Next noon, as appointed, Grey called at the "Warfinger Hotel" and saw Sir William. The interview was a brief one. Sir William informed the banker he had made up his mind to only one thing so far, namely, to keep the secret and do nothing for a month or two. "This looks very like compounding a felony," said the young man, "but I am prepared to take that risk."
Grey went away respited. It was a great relief nothing was to be done at once, but when something came to be done what would it be? That was the question which followed Grey day and night, waking and sleeping, through two long weary months. One qualifying fact operated greatly in his favour: day after day he lost susceptibility. Something was happening which dulled his sense of danger or exposure. He had begun to forget more and more, and it was only on rare occasions he had a clear and well-defined idea of his position. He had a weak conviction Sir William would not have him prosecuted, but what would the young man do?
But if the tyranny of the theft had lost its poignancy, he had two fiercer troubles left.
Every old broken-down woman he met in the street was his mother.
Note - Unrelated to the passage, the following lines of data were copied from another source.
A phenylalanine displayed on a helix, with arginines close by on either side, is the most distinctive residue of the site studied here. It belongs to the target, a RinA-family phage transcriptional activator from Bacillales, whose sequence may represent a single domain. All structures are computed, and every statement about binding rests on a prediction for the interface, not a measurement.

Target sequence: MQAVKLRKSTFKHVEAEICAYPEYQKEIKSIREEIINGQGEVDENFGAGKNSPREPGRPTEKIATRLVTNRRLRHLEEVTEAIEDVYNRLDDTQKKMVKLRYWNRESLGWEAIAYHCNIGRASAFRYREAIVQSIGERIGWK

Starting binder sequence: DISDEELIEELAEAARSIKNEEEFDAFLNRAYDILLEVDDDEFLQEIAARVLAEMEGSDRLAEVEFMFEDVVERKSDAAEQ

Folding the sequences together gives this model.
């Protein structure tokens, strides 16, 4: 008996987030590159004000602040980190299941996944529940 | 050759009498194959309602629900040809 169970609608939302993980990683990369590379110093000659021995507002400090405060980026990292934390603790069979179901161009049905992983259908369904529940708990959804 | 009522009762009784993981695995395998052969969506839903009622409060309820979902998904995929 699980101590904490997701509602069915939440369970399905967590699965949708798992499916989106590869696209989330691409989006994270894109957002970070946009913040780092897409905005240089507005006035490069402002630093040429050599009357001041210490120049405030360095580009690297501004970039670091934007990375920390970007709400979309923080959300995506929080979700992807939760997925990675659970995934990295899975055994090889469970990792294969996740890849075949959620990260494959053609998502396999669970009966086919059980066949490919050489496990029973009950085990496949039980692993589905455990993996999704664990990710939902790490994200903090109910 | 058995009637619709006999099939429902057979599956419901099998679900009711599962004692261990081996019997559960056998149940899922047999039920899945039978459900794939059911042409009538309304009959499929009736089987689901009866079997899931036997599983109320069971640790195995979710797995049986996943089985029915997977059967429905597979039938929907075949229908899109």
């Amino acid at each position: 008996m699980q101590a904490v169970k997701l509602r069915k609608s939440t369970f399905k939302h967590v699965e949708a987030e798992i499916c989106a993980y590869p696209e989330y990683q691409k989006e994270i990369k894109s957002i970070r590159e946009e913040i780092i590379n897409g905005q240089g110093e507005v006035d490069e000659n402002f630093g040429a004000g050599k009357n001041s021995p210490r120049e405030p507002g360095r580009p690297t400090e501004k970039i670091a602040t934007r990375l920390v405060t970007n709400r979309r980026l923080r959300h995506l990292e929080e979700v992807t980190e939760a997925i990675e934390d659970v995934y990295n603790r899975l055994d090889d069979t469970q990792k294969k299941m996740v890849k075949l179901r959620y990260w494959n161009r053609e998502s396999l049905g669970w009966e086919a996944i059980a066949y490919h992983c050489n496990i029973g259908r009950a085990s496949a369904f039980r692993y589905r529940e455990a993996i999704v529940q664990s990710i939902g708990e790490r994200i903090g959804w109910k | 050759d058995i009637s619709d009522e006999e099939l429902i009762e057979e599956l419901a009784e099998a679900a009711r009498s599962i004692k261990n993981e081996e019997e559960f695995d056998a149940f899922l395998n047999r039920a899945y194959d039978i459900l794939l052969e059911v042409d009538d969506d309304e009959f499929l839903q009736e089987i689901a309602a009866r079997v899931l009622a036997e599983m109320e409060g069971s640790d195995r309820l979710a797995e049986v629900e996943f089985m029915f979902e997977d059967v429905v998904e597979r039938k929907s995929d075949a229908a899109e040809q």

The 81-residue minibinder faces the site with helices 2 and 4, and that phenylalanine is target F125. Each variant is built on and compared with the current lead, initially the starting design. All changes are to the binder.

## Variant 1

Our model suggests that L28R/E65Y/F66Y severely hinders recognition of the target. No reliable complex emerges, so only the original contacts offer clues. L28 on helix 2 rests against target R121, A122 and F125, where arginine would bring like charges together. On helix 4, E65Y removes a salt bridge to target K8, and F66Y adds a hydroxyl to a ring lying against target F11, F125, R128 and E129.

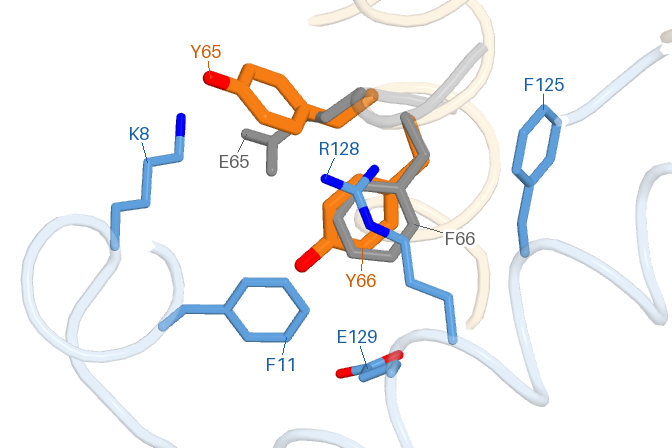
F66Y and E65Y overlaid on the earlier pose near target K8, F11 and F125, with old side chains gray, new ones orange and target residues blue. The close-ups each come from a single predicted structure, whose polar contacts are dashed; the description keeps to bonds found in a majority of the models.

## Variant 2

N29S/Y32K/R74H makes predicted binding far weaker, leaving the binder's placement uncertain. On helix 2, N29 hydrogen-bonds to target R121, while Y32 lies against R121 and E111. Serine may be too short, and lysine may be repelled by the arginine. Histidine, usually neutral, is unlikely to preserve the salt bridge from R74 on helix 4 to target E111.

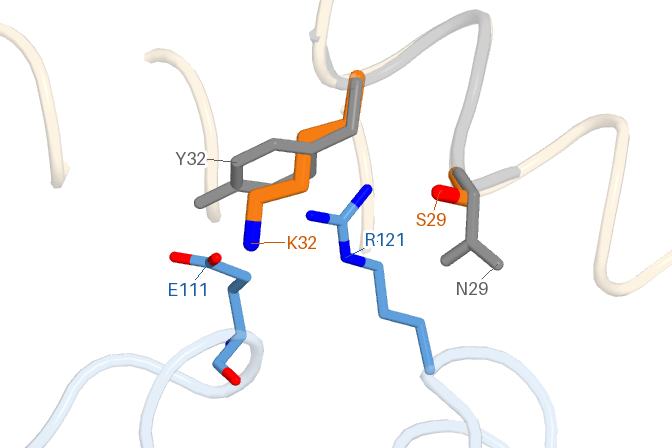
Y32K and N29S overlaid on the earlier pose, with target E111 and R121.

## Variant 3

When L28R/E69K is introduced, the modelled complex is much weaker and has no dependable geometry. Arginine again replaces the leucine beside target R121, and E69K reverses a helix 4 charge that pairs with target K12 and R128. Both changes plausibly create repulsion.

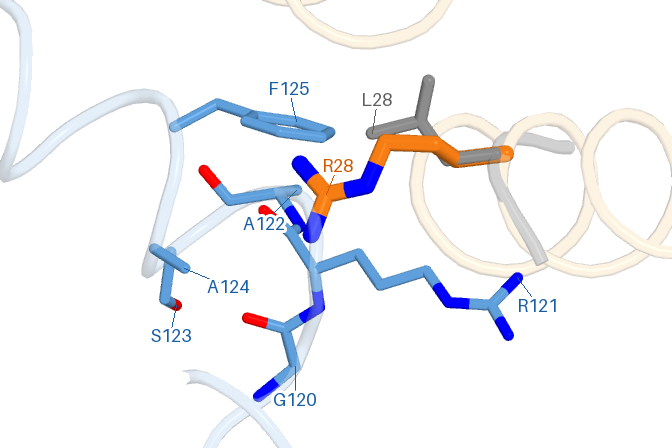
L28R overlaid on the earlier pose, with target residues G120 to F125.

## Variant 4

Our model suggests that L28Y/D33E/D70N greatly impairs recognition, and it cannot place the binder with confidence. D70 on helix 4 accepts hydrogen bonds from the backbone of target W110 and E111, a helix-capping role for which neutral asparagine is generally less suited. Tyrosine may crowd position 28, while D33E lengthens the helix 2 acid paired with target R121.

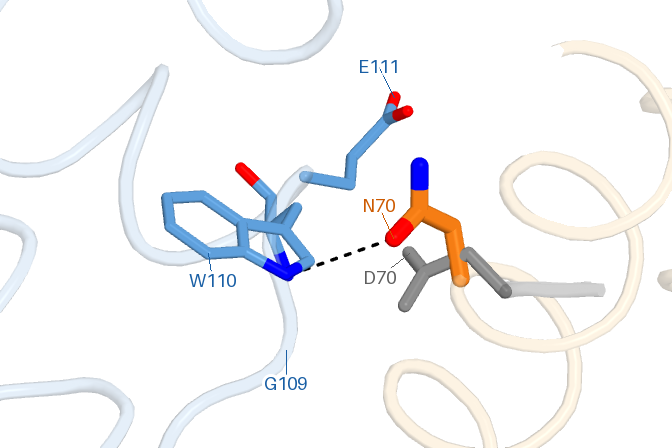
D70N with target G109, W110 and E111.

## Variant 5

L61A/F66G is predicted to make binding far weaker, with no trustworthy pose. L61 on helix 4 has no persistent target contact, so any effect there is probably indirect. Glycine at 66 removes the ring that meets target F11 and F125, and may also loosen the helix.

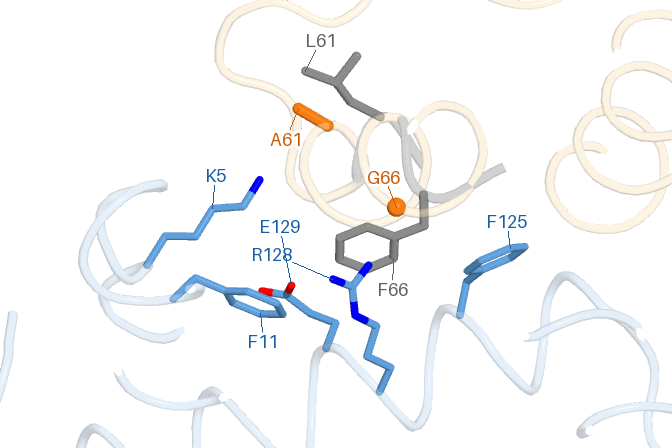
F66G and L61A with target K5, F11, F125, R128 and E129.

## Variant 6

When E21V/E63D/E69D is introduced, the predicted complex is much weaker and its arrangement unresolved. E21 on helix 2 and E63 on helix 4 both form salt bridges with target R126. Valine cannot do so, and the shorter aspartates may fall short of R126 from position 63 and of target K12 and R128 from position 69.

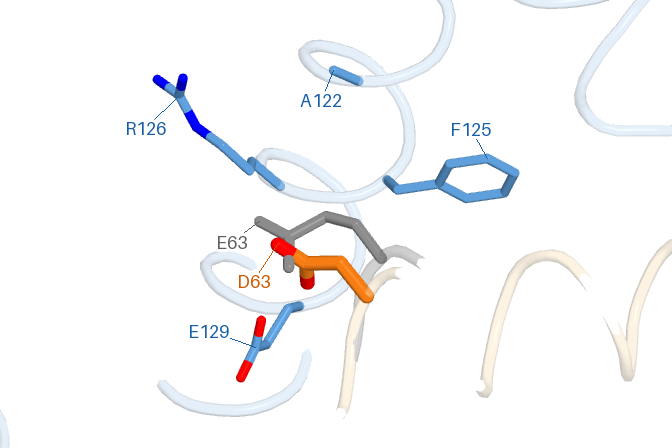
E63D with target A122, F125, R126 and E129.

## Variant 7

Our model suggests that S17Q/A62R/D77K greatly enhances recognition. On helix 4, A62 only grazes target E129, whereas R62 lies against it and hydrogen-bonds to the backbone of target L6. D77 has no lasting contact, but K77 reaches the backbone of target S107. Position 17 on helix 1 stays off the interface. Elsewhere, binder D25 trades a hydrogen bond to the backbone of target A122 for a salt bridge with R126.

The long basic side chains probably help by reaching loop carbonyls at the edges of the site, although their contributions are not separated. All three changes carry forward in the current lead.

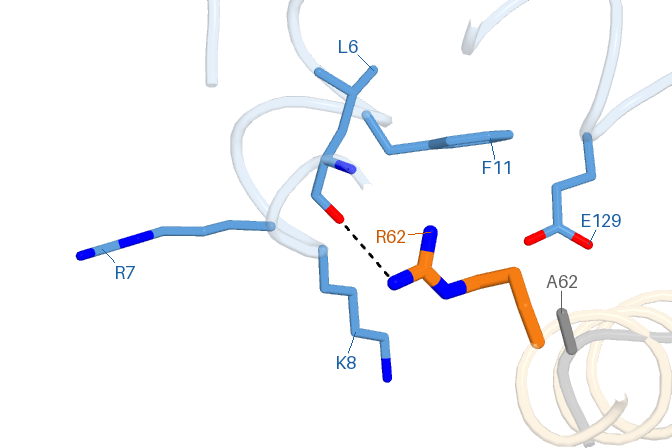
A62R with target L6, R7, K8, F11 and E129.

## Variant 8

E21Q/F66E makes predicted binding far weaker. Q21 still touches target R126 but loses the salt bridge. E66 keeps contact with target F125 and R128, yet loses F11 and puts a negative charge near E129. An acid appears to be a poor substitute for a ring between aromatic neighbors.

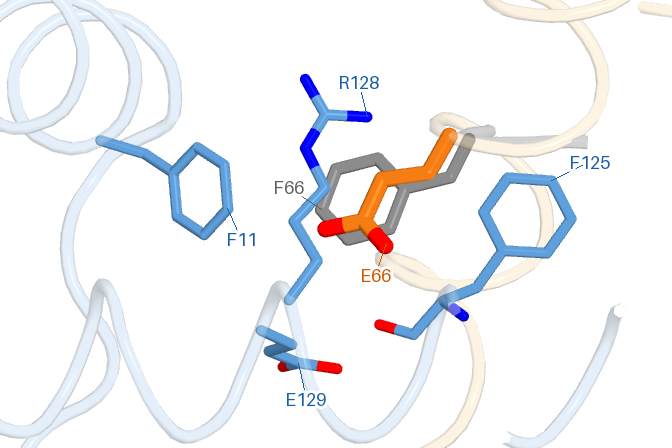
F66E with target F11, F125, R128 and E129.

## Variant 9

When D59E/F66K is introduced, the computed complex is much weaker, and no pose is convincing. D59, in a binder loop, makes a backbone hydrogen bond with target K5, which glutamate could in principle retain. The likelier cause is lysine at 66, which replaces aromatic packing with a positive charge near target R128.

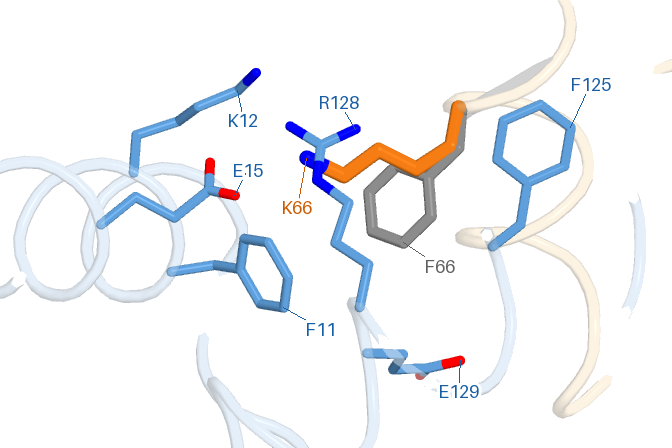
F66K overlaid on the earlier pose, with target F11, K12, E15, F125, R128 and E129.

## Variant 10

By day he met his mother a thousand times; she crawled close to the wall, she had sold all her clothes for bread, she had worn out her boots, and her bare feet, her poor old bare feet, touched the cold wet streets. If he took up a paper his eye fell on some paragraph relating to the death in great misery of an old woman over seventy who had seen better days.
But it was when the twilight had died, and all the land lay in the dark trance of night, the prime actor in his mental disaster entered on the scene.
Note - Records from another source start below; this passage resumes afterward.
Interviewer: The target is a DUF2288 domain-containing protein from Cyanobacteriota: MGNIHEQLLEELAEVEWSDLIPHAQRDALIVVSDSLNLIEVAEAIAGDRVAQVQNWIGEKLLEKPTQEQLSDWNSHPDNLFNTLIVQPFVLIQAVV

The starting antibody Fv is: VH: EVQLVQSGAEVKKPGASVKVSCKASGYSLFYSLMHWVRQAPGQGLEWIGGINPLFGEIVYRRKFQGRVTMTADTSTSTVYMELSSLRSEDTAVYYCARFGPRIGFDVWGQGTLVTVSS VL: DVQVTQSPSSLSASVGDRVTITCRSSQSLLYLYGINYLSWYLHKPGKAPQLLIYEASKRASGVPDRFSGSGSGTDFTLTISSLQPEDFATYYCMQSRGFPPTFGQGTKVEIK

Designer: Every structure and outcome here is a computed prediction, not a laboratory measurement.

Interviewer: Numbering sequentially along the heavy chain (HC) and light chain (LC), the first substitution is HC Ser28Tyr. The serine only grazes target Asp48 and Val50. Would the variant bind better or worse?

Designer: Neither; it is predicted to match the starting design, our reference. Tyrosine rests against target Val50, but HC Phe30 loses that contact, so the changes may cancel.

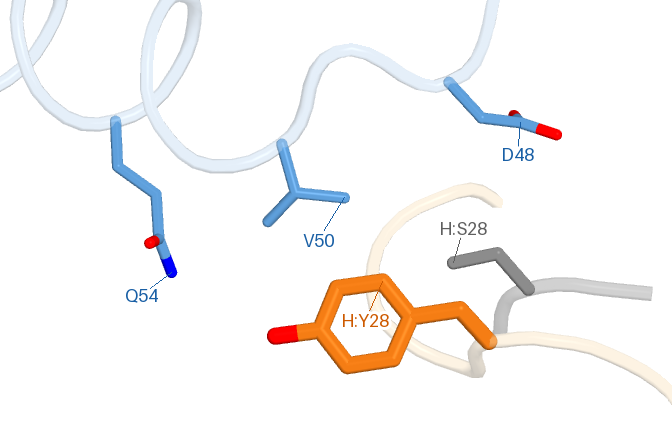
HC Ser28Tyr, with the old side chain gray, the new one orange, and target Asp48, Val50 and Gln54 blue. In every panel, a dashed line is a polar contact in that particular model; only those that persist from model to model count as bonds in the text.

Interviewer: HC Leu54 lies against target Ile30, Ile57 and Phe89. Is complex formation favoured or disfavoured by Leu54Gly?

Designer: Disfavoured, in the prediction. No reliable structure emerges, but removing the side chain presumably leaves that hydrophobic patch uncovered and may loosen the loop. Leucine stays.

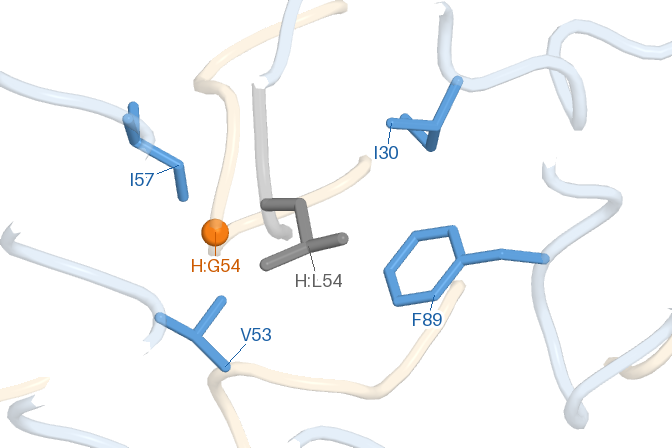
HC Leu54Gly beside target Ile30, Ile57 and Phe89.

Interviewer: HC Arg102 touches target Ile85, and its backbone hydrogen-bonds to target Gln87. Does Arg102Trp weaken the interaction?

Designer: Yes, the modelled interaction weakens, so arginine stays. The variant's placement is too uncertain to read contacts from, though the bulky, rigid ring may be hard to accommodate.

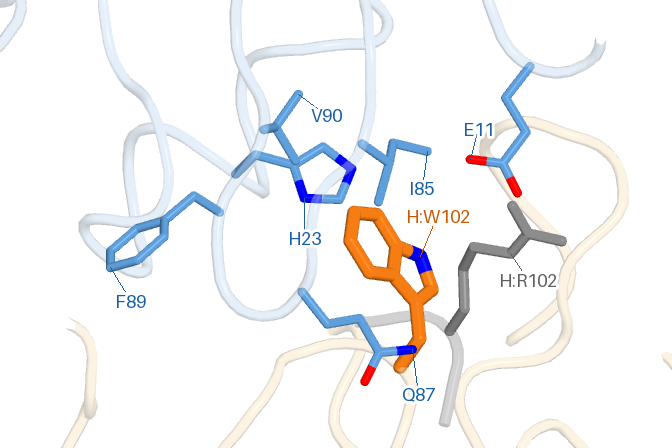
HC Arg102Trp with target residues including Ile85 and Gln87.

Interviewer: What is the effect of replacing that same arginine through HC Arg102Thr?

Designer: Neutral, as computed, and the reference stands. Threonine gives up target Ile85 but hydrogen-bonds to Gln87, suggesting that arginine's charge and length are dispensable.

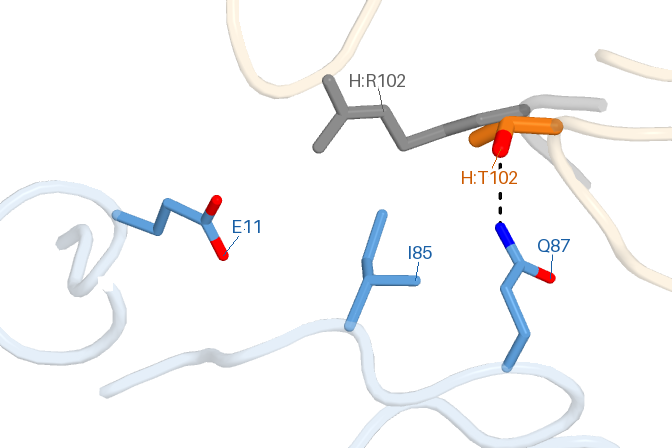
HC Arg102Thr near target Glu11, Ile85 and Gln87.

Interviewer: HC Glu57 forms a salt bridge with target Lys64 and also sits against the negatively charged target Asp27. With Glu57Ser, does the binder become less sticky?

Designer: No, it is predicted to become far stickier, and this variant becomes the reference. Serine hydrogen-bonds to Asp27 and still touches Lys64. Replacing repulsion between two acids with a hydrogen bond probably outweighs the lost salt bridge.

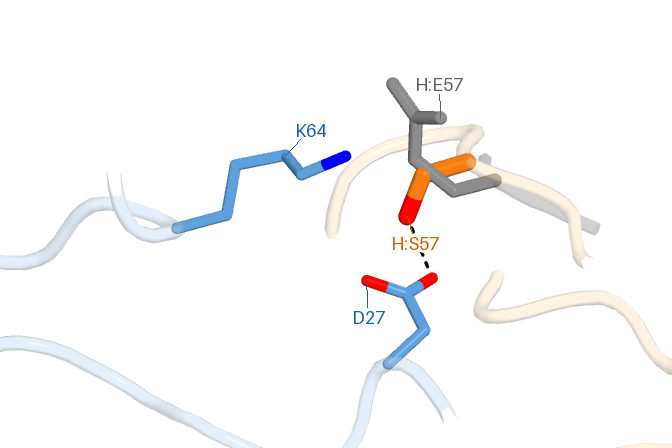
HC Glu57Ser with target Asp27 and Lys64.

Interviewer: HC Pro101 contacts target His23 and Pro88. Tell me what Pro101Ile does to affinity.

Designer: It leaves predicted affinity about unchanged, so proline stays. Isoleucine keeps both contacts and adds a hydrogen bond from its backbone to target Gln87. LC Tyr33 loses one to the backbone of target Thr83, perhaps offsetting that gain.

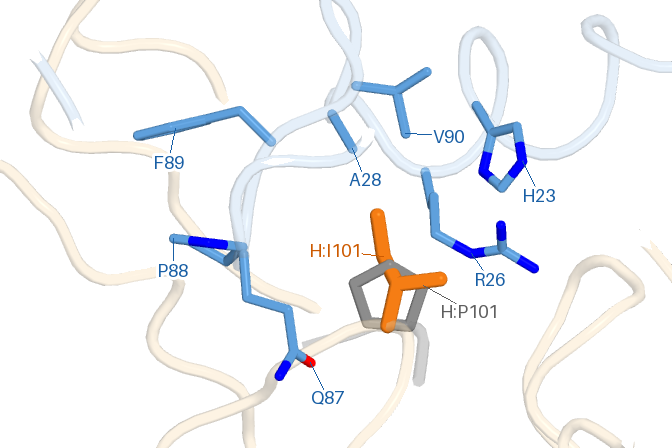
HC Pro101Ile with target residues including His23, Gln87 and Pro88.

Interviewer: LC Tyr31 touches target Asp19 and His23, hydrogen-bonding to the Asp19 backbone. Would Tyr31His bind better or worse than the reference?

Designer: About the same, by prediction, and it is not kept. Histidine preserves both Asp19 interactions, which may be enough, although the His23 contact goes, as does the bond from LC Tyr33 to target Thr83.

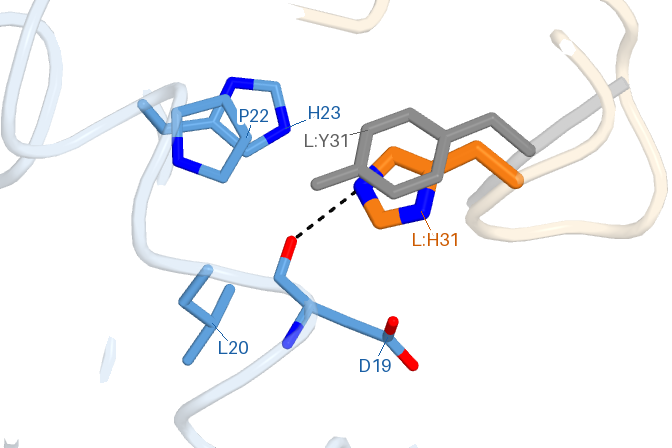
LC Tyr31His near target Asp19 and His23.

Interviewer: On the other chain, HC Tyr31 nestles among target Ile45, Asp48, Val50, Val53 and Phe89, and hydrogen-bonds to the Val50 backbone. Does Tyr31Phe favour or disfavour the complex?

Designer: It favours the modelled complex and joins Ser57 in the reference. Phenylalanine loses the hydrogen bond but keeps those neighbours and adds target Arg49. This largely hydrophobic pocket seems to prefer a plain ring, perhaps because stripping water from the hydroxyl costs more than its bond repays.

In order that he might marry Maud and so cover up his robbery, he had taken upon him the awful burden of blood. Now Maud had slipped through his grasp, and there was a chance his theft might still remain undisclosed. What was his position with regard to the deed of the seventeenth of August? If the warm-breathing body of his wife were by his side he should be in no worse position.
When the dusk came down upon the earth, when the fields lay under the shadow of the wings of ill angels, the warm and breathing body of his wife was not at his side, but there, no matter where he might sit, was the clammy cold thing he had left that night on the top of the Tower of Silence. It lay in passage and hall, and in the dining-room it was always stiff and stark behind his chair, where he could not see it, but whence the clammy chill radiating from it reached his back and froze his spirit.
That was not the worst, for it was vague; not the figure of his wife so much as that of the victim of murder. Over one shoulder, he knew not which, came that face, not now calm and passionless as before, but full of love and tender reproach, an expression in which the love out-measured the reproach ten thousand-fold. It was this new look of old love made him shut his fists, and grind his teeth, and sob and groan.
From the ghastly caverns of night's silence whispers of her voice came to him pleading for mercy.
"Do not, for God's sake, Wat, do not send me in my sin before my Maker!"